Michel Schneider’s Last Words on Marilyn

Michel Schneider, author of Marilyn’s Last Sessions – a novel reimagining her relationship with psychiatrist Dr. Ralph Greenson – died aged 84 in his native France on July 21, 2022. A psychoanalyst himself, Schneider also held government posts in finance and culture during his long career. In recent years, his strident opposition to same-sex marriage and parenting led to accusations of sexism, homophobia, and transphobia.

Marilyn’s Last Sessions was awarded the Prix Interallié in 2006, and was also the basis of a feature-length 2008 documentary. An English translation followed in 2011. However Schneider’s reliance on the discredited Miner transcript has been criticised by Monroe fans.

John Miner, an attorney peripherally involved in the investigation of Marilyn’s death, later claimed to have heard tapes she made for Greenson.

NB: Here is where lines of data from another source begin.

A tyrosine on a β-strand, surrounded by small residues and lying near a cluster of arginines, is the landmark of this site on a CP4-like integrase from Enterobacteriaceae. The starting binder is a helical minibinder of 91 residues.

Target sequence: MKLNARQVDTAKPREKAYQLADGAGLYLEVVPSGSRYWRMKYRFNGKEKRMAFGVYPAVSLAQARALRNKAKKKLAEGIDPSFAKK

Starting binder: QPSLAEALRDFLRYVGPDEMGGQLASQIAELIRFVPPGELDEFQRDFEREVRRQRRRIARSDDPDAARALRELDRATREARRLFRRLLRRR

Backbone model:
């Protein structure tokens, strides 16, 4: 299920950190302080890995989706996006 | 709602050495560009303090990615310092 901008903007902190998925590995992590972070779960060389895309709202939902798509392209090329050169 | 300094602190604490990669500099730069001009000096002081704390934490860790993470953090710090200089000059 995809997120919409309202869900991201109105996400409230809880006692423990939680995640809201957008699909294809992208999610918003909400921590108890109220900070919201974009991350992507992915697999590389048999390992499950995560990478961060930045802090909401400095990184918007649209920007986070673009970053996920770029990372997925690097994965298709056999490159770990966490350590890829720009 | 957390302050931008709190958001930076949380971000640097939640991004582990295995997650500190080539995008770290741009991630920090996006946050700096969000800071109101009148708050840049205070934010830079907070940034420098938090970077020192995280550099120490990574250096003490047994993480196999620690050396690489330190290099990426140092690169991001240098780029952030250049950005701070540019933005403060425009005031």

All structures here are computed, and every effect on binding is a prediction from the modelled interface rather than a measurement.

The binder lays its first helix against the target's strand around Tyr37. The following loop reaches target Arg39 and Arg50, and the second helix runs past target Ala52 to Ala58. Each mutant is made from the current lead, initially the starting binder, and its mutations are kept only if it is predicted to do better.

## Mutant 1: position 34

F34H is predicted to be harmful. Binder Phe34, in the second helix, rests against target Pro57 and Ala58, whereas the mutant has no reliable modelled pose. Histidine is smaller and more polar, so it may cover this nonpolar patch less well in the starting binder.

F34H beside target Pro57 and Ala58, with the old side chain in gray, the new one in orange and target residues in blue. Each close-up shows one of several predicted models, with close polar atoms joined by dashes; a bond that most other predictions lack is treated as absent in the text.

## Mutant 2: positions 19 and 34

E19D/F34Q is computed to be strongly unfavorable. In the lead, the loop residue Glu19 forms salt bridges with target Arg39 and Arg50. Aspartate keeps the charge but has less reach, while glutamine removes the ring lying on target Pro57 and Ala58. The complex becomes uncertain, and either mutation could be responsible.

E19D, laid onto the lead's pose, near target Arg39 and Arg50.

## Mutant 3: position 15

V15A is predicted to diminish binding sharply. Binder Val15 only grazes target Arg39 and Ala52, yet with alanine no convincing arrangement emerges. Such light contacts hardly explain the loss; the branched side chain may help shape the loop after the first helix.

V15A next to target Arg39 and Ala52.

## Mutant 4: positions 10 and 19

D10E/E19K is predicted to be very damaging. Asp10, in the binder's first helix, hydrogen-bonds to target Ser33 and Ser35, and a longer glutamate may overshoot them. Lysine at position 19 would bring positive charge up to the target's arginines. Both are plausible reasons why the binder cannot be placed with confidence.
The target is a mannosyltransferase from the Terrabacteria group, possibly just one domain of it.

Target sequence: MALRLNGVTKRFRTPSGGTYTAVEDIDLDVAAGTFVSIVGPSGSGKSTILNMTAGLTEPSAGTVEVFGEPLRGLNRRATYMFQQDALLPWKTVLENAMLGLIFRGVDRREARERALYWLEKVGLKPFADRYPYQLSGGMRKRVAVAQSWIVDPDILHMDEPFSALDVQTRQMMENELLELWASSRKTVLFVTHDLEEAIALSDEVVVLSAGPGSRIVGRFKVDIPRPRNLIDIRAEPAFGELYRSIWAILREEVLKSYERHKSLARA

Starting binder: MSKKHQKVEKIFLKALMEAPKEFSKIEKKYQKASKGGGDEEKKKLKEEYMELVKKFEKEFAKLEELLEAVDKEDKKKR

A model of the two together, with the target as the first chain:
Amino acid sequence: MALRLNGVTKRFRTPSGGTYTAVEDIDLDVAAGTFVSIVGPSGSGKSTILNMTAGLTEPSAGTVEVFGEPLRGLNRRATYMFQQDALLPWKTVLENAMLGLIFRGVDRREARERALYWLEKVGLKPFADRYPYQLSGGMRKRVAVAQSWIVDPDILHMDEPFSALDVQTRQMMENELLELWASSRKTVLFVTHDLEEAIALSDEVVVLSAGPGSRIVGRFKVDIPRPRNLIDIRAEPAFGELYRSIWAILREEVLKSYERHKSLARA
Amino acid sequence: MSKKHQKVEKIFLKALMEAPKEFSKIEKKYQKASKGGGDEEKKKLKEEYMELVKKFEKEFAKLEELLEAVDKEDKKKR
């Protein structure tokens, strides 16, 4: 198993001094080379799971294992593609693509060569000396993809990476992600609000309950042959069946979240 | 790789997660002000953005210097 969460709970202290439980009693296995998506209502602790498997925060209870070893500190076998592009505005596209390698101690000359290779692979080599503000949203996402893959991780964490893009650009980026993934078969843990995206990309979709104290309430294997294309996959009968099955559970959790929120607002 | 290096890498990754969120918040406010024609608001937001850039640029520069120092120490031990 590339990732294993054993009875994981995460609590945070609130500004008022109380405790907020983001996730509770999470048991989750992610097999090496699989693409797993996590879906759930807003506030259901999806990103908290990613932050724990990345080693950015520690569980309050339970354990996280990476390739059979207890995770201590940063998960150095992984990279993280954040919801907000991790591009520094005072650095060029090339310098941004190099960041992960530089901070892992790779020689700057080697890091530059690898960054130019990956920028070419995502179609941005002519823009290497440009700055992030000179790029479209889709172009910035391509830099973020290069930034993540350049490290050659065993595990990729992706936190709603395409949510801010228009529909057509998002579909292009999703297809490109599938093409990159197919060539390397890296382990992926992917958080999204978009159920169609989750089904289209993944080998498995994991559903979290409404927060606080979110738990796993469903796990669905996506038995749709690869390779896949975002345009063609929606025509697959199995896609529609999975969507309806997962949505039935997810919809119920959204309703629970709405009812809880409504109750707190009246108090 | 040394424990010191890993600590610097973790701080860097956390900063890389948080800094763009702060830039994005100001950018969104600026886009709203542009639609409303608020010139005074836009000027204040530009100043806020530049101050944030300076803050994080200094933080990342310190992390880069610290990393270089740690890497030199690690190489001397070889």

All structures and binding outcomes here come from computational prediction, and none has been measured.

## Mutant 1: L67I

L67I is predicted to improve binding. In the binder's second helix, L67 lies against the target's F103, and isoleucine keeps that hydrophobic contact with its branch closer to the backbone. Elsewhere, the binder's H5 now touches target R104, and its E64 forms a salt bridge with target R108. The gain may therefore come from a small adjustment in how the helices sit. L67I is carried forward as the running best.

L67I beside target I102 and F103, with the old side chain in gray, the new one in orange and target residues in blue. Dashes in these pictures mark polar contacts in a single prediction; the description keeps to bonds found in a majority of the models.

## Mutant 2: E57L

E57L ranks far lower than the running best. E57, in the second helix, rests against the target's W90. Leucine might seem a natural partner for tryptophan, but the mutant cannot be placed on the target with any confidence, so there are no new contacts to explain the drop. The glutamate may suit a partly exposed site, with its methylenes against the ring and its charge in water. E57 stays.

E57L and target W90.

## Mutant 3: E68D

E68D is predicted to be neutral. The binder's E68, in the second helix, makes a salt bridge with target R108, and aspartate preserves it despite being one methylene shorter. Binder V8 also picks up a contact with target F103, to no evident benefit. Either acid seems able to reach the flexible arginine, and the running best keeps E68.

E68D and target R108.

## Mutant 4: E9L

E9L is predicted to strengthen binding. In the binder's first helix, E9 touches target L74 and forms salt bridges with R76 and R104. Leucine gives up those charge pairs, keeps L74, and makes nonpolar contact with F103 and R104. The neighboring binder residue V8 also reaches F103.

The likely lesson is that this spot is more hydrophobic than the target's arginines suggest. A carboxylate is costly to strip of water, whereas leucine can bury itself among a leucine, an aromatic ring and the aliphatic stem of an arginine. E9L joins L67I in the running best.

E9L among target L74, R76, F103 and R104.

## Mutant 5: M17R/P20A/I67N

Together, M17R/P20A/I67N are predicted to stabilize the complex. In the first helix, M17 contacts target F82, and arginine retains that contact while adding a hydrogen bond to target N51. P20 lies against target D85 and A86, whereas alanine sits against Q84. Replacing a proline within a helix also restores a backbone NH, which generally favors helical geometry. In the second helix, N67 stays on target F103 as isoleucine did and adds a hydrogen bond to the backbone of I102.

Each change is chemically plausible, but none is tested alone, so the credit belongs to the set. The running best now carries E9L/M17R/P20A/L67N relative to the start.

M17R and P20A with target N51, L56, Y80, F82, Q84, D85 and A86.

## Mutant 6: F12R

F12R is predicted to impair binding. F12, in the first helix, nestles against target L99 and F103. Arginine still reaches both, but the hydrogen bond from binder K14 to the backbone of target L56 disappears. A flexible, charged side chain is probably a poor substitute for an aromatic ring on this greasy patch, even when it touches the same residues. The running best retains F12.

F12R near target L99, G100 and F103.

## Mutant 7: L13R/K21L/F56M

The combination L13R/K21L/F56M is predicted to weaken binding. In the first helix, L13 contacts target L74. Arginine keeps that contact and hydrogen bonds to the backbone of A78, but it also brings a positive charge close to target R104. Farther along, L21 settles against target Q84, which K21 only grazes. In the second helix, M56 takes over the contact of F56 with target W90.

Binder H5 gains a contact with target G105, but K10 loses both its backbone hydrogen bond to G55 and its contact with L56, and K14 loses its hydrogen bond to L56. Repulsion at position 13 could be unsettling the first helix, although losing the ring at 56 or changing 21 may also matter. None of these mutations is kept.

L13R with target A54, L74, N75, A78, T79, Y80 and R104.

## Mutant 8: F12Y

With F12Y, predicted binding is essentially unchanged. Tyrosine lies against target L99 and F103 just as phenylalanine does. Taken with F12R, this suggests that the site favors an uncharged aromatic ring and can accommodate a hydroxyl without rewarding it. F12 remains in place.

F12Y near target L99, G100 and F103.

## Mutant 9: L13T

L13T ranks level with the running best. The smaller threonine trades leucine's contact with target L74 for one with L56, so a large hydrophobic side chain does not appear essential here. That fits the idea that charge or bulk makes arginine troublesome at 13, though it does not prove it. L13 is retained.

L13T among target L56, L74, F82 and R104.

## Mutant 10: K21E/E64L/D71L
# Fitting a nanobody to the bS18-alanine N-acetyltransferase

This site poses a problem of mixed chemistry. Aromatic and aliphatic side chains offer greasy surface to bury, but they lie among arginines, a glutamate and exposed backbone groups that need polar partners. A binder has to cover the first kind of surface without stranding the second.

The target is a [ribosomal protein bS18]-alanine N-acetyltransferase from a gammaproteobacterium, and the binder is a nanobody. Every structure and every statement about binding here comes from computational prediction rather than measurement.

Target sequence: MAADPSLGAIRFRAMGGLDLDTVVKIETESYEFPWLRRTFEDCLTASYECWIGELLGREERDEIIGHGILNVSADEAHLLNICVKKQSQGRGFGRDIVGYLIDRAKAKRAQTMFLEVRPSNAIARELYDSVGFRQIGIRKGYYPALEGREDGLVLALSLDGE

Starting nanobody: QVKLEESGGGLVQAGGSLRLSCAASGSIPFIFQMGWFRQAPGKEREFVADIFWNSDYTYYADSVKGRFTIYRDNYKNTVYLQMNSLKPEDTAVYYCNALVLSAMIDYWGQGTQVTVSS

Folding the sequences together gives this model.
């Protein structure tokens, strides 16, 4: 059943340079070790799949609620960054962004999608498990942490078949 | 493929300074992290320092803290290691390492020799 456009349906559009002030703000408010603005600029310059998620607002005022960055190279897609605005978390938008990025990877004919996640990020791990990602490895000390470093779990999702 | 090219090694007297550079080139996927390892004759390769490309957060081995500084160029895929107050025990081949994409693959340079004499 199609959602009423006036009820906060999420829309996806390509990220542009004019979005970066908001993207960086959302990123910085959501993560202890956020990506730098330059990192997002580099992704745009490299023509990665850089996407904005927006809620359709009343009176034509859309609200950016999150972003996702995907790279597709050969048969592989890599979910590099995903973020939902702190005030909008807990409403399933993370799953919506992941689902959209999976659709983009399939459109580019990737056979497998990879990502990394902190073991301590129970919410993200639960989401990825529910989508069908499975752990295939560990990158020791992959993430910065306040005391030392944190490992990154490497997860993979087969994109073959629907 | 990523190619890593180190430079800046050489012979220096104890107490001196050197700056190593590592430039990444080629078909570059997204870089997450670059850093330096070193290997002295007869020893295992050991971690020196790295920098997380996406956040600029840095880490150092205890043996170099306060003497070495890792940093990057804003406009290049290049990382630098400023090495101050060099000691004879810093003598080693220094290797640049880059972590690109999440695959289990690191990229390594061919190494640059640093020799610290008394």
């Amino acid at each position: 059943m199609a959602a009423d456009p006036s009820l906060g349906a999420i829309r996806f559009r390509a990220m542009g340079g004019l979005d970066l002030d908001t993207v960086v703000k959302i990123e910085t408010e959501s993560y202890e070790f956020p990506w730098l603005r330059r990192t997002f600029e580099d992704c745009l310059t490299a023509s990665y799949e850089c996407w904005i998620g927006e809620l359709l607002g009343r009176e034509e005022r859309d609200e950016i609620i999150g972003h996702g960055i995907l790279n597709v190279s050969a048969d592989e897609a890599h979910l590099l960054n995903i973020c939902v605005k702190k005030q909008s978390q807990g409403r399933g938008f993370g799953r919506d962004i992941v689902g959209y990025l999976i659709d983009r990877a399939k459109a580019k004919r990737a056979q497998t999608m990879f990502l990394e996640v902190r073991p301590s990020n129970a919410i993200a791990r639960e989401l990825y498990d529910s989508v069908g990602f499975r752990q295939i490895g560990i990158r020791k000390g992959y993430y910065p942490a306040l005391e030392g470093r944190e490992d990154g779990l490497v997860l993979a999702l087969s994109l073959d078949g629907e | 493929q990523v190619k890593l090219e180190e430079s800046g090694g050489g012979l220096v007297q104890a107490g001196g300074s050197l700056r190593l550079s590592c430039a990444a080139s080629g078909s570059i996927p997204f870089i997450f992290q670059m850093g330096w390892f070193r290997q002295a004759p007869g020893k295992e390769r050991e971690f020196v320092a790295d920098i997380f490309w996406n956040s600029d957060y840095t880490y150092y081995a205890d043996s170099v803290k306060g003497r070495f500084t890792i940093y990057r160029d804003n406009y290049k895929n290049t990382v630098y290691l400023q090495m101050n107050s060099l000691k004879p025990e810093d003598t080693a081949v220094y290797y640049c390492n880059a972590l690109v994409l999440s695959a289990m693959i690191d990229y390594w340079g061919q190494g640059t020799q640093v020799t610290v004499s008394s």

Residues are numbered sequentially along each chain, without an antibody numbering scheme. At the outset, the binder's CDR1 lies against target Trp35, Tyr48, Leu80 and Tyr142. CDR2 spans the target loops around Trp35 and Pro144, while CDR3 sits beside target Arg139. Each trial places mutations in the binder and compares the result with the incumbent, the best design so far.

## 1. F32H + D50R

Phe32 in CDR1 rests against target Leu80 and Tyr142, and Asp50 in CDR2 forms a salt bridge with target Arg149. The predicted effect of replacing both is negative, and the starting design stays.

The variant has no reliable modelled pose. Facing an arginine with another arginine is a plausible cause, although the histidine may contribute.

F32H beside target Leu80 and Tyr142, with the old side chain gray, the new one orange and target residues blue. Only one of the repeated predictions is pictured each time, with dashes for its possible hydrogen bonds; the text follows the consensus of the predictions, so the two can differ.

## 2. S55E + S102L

Although the tapes have never been located, Miner sold a ‘transcript’ (from memory) to the Los Angeles Times in 2005. The transcript was riddled with factual errors and is now considered unreliable by most reputable biographers.

Since Michel Schneider’s passing, the artist Louison has adapted The Last Sessions as a graphic novel, and now, Schneider’s final book has been posthumously published.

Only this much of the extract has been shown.